⟨
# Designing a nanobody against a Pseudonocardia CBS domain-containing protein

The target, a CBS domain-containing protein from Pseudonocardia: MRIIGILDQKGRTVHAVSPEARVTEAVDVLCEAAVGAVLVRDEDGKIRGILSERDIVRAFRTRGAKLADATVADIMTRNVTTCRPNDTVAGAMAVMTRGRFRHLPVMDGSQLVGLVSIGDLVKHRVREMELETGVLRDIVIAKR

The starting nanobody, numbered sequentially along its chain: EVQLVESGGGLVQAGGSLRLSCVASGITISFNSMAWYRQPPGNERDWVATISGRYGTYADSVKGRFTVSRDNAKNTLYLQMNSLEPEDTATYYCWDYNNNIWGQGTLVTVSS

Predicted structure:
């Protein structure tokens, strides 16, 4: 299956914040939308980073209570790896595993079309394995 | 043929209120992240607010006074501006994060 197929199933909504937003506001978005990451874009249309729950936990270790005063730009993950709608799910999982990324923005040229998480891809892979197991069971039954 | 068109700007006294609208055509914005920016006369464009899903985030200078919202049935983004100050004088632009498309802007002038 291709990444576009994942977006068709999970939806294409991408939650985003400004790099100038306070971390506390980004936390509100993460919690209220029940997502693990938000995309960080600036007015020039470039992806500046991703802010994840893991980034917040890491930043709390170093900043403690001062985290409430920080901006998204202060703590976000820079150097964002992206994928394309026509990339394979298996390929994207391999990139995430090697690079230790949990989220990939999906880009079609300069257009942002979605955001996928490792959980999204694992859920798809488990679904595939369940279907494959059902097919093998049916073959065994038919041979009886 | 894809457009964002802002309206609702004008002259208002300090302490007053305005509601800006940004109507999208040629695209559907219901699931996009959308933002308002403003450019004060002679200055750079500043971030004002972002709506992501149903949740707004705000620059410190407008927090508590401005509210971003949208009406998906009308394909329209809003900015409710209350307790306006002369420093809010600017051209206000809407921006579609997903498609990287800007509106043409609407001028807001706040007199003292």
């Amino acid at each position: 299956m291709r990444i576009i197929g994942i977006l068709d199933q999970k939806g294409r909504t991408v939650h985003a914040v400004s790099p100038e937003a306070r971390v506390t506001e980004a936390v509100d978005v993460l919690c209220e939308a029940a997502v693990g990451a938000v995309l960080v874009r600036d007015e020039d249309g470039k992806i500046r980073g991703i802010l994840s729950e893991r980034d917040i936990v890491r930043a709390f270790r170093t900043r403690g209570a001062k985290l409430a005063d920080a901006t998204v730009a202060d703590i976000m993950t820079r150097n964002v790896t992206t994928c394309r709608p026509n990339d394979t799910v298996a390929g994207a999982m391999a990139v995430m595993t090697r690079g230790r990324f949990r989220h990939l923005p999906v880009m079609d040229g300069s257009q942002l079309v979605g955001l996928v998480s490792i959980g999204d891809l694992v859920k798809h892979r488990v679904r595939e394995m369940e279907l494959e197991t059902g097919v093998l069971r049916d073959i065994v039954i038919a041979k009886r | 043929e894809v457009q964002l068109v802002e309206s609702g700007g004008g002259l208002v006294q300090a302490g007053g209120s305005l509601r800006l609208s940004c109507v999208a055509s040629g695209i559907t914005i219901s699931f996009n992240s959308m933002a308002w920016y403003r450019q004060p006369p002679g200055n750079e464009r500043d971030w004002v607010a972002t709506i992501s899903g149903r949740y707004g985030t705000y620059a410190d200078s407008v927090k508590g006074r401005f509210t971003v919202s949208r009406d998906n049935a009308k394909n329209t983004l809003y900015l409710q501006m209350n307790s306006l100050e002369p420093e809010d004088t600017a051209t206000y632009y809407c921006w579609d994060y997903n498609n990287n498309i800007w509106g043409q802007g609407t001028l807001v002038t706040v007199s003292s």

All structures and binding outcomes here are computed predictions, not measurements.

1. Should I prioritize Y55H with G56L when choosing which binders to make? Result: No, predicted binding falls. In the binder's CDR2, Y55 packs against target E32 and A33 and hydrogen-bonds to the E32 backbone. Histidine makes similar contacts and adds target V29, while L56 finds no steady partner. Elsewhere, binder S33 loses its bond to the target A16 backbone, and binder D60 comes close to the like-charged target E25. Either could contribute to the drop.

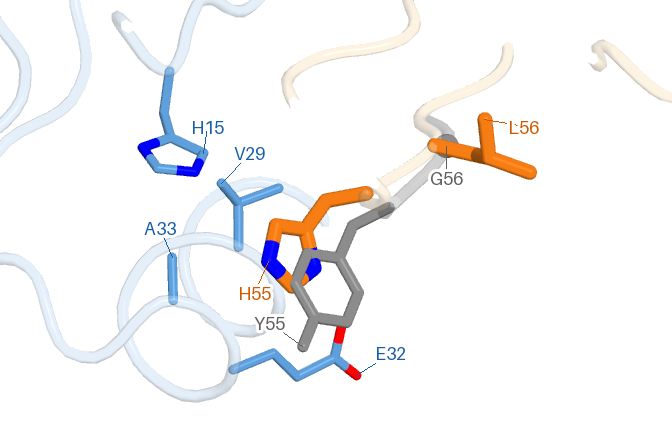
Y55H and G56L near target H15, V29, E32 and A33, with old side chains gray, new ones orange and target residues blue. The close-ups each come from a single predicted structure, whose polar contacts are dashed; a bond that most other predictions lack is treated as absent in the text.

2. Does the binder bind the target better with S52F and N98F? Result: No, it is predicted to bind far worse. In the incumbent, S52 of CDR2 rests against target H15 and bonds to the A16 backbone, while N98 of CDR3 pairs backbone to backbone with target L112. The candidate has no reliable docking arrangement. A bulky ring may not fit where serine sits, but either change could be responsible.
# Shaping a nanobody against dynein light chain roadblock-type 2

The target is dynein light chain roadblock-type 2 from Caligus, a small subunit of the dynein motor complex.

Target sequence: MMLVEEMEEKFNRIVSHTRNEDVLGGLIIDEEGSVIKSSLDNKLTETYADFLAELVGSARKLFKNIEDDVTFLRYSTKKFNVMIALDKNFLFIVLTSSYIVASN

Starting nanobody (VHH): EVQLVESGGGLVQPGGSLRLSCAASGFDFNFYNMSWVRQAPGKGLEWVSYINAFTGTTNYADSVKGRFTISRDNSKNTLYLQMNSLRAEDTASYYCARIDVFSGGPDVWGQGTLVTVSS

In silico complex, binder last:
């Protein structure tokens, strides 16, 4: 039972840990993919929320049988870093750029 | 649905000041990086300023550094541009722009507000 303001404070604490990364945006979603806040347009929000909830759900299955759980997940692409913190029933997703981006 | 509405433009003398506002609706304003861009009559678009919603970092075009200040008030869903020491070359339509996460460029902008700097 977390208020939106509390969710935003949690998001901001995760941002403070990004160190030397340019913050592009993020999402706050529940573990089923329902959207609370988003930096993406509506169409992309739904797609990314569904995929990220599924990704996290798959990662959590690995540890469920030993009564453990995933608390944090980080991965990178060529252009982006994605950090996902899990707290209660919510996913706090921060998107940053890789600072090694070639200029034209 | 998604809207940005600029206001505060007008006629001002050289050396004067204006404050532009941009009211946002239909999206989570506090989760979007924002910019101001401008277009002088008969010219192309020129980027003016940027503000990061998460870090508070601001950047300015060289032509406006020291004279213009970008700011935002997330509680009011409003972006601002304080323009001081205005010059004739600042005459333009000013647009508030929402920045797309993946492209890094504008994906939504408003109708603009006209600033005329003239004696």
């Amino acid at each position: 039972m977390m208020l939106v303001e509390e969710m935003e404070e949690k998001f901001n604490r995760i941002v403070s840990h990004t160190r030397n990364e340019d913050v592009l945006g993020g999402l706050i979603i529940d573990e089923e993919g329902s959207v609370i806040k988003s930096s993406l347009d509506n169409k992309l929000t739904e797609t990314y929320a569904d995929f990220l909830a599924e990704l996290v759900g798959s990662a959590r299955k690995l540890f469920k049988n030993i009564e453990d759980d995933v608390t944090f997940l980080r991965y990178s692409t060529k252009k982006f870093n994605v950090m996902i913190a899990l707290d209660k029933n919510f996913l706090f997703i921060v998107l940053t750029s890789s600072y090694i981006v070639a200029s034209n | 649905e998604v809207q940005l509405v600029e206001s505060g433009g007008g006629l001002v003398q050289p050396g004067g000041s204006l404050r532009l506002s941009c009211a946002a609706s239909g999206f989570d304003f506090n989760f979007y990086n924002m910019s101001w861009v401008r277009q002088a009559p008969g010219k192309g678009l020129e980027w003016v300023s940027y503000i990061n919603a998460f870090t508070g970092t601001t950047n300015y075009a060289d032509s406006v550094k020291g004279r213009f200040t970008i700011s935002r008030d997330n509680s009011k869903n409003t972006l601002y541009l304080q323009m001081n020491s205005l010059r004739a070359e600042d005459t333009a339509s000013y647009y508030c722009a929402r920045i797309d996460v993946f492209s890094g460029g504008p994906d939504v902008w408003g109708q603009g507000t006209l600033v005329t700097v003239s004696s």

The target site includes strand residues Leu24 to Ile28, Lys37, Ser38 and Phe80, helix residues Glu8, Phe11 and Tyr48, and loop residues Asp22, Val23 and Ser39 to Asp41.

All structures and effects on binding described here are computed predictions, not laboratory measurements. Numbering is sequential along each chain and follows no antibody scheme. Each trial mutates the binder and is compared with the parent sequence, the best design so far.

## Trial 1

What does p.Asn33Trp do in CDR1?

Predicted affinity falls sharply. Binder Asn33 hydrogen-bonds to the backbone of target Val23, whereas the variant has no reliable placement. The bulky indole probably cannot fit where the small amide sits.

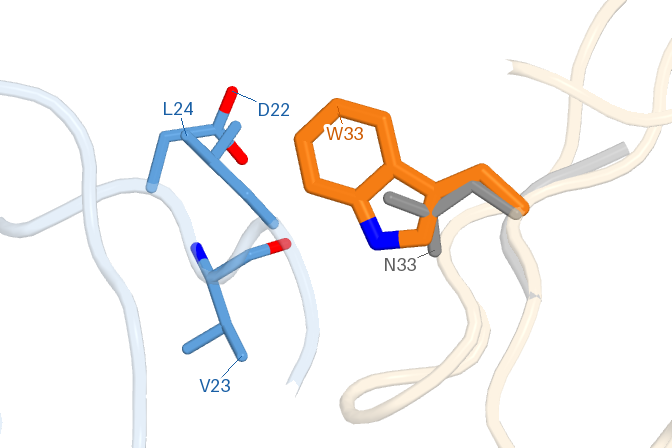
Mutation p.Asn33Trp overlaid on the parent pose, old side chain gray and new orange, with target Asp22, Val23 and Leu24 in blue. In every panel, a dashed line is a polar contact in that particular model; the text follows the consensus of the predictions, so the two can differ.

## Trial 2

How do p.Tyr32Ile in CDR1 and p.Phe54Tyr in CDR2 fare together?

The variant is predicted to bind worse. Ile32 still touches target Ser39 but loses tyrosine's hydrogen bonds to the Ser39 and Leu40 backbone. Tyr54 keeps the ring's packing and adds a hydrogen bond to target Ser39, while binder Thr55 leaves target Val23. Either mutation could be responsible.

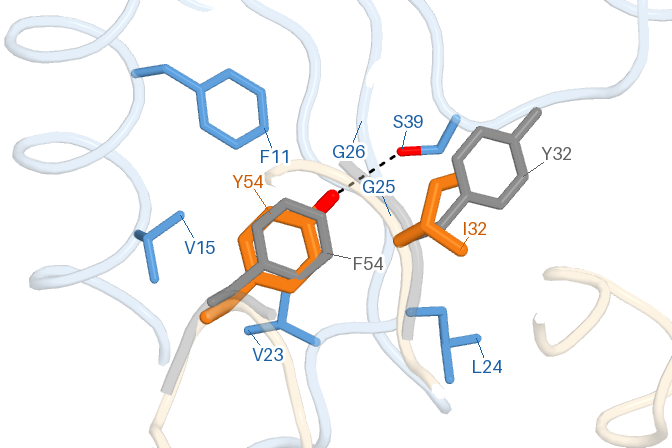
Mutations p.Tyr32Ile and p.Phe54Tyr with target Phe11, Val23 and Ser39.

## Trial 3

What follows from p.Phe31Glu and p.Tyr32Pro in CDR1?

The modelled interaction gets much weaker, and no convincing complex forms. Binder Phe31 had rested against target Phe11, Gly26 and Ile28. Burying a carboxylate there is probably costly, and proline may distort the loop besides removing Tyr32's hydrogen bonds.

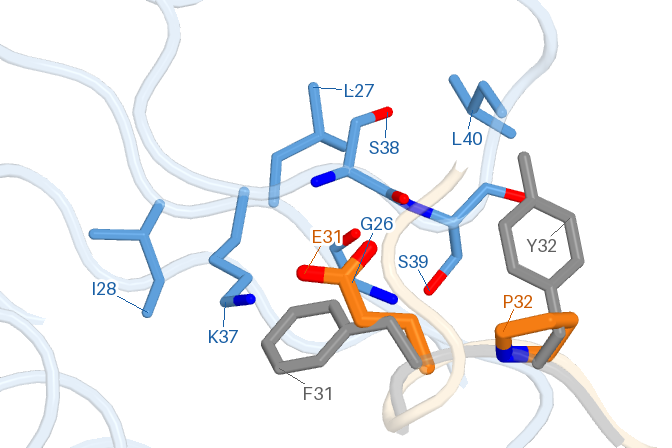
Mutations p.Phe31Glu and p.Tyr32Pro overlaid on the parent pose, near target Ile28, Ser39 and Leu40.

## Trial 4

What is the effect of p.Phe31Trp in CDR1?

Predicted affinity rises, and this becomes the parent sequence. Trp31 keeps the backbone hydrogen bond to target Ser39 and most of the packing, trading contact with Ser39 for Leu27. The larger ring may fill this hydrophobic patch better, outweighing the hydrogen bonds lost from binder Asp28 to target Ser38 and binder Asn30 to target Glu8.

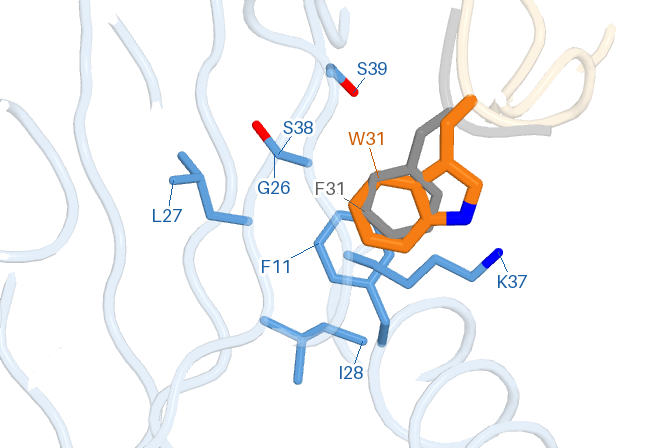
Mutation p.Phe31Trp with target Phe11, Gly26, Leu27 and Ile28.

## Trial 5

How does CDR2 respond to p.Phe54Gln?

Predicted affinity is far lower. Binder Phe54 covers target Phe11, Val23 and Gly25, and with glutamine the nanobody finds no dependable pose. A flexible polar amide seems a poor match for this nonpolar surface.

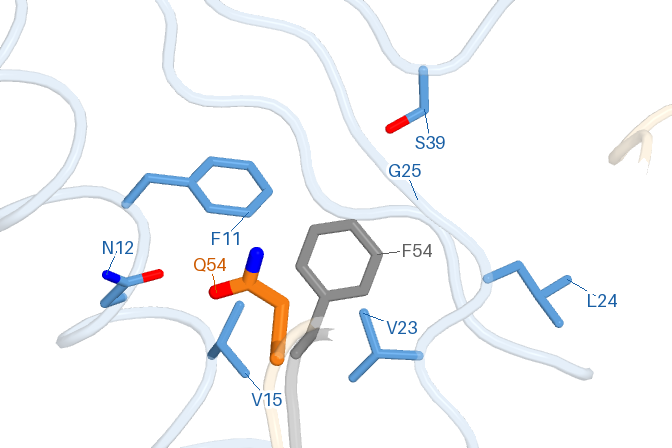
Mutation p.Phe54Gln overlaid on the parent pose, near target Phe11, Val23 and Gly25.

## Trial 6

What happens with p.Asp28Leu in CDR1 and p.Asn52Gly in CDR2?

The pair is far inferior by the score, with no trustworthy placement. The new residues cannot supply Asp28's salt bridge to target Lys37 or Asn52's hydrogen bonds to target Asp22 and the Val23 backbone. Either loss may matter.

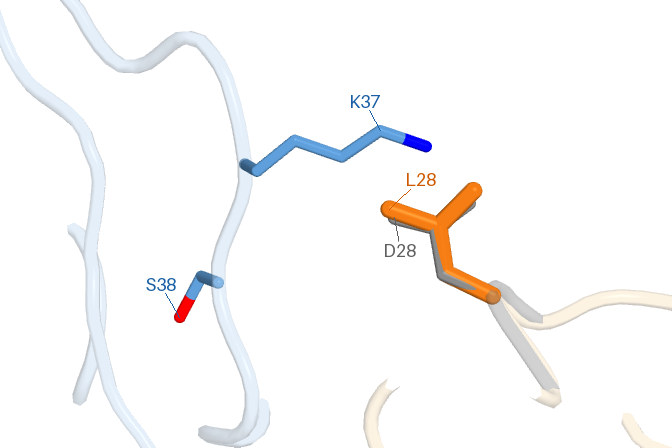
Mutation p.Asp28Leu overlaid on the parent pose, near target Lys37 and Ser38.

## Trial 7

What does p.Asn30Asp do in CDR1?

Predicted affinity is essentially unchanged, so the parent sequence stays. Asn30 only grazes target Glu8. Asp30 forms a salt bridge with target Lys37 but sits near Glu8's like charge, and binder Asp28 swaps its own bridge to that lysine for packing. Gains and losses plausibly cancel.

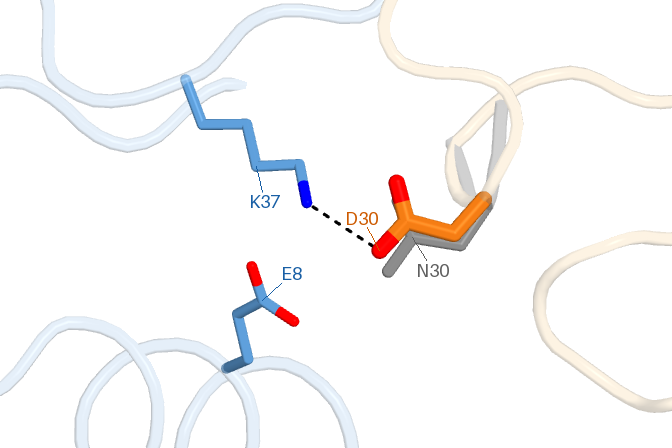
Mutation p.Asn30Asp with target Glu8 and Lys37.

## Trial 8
⟩
## TASK BRIEF
Print exactly the lines above that run from the one with "The variant is" down to the one with "What follows from", and omit the pictures.

## RESPONSE AREA
The variant is predicted to bind worse. Ile32 still touches target Ser39 but loses tyrosine's hydrogen bonds to the Ser39 and Leu40 backbone. Tyr54 keeps the ring's packing and adds a hydrogen bond to target Ser39, while binder Thr55 leaves target Val23. Either mutation could be responsible.

Mutations p.Tyr32Ile and p.Phe54Tyr with target Phe11, Val23 and Ser39.

## Trial 3

What follows from p.Phe31Glu and p.Tyr32Pro in CDR1?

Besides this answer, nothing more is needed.